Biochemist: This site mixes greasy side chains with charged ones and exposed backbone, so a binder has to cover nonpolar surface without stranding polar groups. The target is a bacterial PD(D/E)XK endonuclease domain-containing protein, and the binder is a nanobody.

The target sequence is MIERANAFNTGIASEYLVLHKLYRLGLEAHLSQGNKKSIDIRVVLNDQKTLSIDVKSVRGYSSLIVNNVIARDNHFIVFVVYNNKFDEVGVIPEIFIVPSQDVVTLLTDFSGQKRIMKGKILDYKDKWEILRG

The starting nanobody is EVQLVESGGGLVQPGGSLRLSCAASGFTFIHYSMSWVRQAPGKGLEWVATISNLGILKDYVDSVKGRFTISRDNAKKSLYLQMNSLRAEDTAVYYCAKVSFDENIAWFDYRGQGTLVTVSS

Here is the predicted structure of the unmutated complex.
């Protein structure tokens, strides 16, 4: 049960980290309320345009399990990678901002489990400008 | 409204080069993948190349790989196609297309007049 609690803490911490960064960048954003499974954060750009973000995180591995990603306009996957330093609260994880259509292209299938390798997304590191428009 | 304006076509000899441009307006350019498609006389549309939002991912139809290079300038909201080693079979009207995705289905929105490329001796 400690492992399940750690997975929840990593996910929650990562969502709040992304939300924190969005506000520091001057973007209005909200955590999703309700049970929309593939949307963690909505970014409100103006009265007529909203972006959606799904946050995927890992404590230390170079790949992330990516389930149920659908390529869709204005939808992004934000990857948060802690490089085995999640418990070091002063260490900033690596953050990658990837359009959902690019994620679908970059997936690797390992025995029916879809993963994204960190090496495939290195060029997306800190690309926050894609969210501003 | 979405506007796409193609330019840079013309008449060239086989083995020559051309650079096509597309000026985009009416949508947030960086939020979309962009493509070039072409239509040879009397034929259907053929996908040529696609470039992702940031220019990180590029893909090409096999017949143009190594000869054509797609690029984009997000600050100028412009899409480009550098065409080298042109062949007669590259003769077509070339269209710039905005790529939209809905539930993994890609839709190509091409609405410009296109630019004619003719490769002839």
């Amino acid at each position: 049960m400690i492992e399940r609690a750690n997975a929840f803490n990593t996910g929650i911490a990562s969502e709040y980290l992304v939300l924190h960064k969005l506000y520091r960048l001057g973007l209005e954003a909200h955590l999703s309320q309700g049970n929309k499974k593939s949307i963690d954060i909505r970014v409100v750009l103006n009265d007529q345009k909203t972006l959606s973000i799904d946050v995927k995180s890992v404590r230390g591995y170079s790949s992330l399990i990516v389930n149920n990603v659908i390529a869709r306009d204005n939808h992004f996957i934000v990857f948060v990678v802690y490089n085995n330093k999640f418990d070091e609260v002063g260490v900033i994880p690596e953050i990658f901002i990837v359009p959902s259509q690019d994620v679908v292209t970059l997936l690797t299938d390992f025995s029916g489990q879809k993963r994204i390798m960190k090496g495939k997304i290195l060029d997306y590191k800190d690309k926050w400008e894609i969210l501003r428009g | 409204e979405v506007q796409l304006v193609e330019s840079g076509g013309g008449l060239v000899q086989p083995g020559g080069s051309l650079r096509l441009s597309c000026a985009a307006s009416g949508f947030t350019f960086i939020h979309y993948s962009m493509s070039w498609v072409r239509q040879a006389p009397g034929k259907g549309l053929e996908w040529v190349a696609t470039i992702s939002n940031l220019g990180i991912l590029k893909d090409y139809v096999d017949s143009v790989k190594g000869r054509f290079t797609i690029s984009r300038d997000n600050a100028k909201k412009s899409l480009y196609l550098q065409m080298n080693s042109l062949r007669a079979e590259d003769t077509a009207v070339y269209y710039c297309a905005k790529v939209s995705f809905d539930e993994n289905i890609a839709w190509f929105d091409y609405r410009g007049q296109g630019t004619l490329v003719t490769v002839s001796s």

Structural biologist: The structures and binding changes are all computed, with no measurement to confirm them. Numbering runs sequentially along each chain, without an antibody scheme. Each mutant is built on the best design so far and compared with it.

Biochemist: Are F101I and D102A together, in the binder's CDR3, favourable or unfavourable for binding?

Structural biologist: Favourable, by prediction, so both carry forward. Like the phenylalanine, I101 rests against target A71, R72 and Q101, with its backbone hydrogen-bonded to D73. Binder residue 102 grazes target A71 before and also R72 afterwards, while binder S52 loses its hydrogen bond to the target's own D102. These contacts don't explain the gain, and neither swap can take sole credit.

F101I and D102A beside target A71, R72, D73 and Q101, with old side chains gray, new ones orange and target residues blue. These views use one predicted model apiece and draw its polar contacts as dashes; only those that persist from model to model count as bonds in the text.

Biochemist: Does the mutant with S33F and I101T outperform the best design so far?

-*-*-

TASK DESCRIPTION: Among the records above, determine how many lines contain "mutant", then report the number only.

FINAL ANSWER: 2